勤務日数や就労時間の短縮で、ライフスタイルが変わる可能性も(写真はイメージ)

  週の前半は東京で働き、後半を地方で暮らすといったライフスタイルが注目を集めるようになっている。勤務日数や就労時間の短縮が進めば、こうした生き方もさらに広がるだろう。定年後に地方へ移住して余生を送るというシナリオではなく、現役世代のうちから複数の活動拠点を行き来して地域コミュニティーに関わり、地方創生に貢献することも可能となる。

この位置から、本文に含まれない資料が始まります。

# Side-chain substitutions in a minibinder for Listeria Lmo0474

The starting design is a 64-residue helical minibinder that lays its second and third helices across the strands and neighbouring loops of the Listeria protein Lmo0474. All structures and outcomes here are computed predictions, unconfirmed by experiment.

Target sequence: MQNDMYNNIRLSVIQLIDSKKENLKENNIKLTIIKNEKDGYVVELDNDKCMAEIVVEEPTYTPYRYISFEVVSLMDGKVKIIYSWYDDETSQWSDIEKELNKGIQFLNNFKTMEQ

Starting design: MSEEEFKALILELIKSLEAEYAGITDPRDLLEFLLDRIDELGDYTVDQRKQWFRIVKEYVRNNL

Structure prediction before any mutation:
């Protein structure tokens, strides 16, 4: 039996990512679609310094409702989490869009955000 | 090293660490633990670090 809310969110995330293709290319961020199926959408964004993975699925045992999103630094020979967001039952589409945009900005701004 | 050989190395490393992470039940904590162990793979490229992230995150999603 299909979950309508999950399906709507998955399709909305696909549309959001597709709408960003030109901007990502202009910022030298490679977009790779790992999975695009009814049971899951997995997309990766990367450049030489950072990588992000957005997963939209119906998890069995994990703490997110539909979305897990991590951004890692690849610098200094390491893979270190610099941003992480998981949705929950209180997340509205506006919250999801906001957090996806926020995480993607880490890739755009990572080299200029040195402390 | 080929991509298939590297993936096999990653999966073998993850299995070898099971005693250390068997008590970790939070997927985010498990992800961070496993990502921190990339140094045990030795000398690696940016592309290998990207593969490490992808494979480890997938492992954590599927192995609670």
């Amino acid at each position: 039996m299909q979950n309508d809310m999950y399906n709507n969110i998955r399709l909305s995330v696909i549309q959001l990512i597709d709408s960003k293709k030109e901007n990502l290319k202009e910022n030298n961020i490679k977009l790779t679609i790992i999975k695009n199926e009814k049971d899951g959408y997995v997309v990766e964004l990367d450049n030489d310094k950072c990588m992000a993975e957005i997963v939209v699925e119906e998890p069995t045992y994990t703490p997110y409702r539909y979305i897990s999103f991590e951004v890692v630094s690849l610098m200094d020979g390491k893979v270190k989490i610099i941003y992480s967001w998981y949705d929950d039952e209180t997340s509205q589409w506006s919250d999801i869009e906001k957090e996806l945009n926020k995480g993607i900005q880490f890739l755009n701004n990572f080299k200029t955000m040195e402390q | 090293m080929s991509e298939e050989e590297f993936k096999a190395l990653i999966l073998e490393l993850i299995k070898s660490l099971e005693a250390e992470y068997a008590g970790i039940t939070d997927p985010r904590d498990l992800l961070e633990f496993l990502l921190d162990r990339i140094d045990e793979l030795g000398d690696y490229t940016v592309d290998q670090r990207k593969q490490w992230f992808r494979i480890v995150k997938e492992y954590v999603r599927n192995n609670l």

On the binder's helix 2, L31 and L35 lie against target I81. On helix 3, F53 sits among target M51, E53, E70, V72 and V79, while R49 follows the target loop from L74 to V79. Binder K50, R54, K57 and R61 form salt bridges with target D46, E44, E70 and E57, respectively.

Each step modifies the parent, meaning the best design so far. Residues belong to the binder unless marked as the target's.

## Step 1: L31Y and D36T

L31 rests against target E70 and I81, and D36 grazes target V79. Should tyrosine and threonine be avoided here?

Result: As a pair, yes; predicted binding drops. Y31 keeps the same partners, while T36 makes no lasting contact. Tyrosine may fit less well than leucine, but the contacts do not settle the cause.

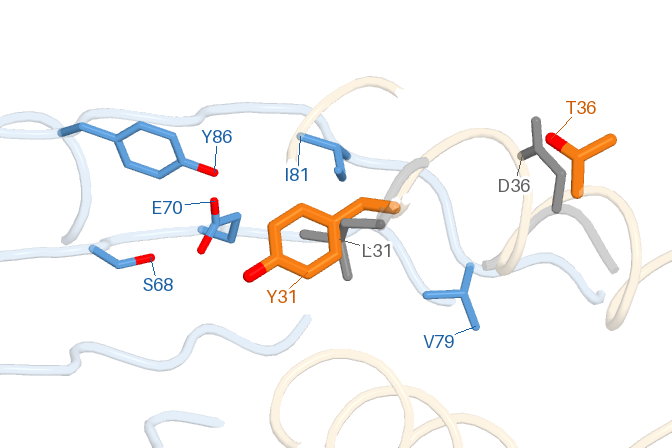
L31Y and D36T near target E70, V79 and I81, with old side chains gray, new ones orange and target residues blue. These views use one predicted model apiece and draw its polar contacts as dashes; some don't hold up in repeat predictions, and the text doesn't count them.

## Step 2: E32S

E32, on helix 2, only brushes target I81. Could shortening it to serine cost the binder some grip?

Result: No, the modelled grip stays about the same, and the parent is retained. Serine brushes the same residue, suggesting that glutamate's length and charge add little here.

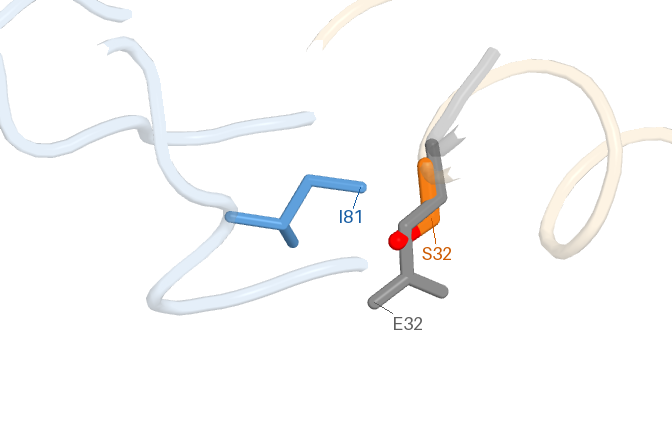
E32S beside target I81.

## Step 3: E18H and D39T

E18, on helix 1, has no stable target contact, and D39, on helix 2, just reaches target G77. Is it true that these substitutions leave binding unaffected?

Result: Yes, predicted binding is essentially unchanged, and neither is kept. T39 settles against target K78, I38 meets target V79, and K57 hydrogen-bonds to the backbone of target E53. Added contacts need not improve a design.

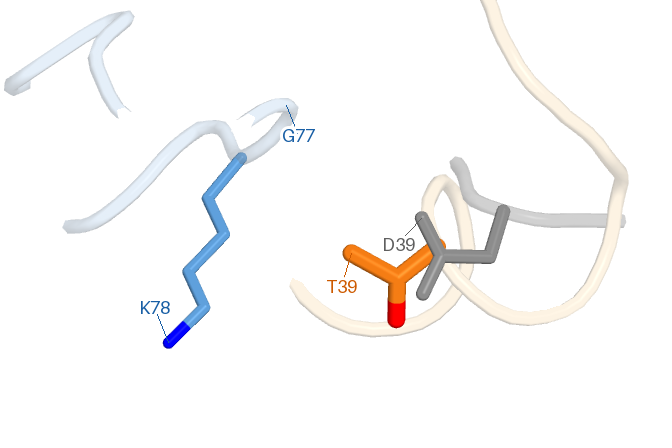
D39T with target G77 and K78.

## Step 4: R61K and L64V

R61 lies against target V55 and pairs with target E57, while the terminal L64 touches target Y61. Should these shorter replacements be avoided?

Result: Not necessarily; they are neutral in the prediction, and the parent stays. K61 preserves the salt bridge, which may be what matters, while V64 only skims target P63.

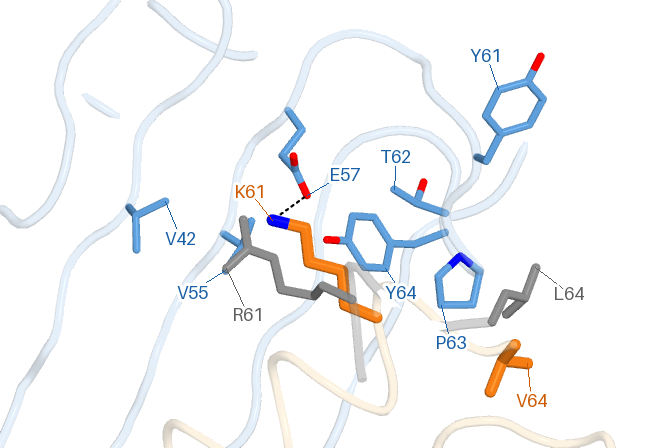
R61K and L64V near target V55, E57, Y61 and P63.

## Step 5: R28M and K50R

 また、時間を拘束されない働き方や短時間勤務を前提とした働き方は、あらゆる人々にとって自分に合った就労形態を選べるようになる。働き方が柔軟になれば、シニアや女性をはじめとする潜在的労働力の活用が促進される。また、より生産性の高い業種に労働力がシフトし、社会の活性化につながる。

「週3日勤務」が生む、優秀な社員

  冒頭に紹介した未来工業の1か月の実働時間を計算すると135.9時間になる。厚生労働省の毎月勤労統計調査による同業種の平均値166.5時間と比較すると、週5日でフルタイムを前提とする勤務形態でありながら、企業に拘束される時間が1年間で367時間(約15日)も少ない。

 たとえば「週3日勤務」のように一つの企業で働く時間が短くなる、あるいは企業による束縛や干渉を受けず就労時間を自分で決めることができるとしよう。あなたは、それ以外の時間を何に使うだろうか。他の企業で働く、勉強する、家族や友人と過ごす、趣味に没頭する、地域コミュニティーの一員として活動する……。もちろん企業でさらに働き、その道を究める、という選択肢があってもよい。

 未来工業創業者の故山田氏は「(社員には)自分の好きなことに時間を使ってほしい」「自分の時間を大切にしてほしい」と語った。企業が定める就労時間の制約がなくなる、または小さくなることは、企業からの自立を意味する。選択権が自分にあるならば、自らの時間の使い方すなわち生き方をデザインする意欲と実現する力を持たなければならない。自由にはある種の厳しさが伴っていることも忘れてはならない。

 副業を規制し、就労時間外までも社員を縛るという企業のマネジメントは過去のものとなるだろう。社員のやる気、生産性、創造性を最大限に引き出すマネジメントの根底にあるのは、企業と社員の信頼関係といえる。副業、兼業の奨励も同様であり、企業は社員を信頼して、その自律性を尊重する。企業には、人材を成長させる機会の提供と自律性の高い社員を引きつけてつなぎとめる魅力、すなわち個人の力を引き出す仕組みが必要となる。

 企業に依存せず、主体的に考え行動できる多様な価値観を持った人材が集い、自律的に働くことができる組織こそが、創造力を発揮し、時代の変化に応じて変革し続けることができるのではないだろうか。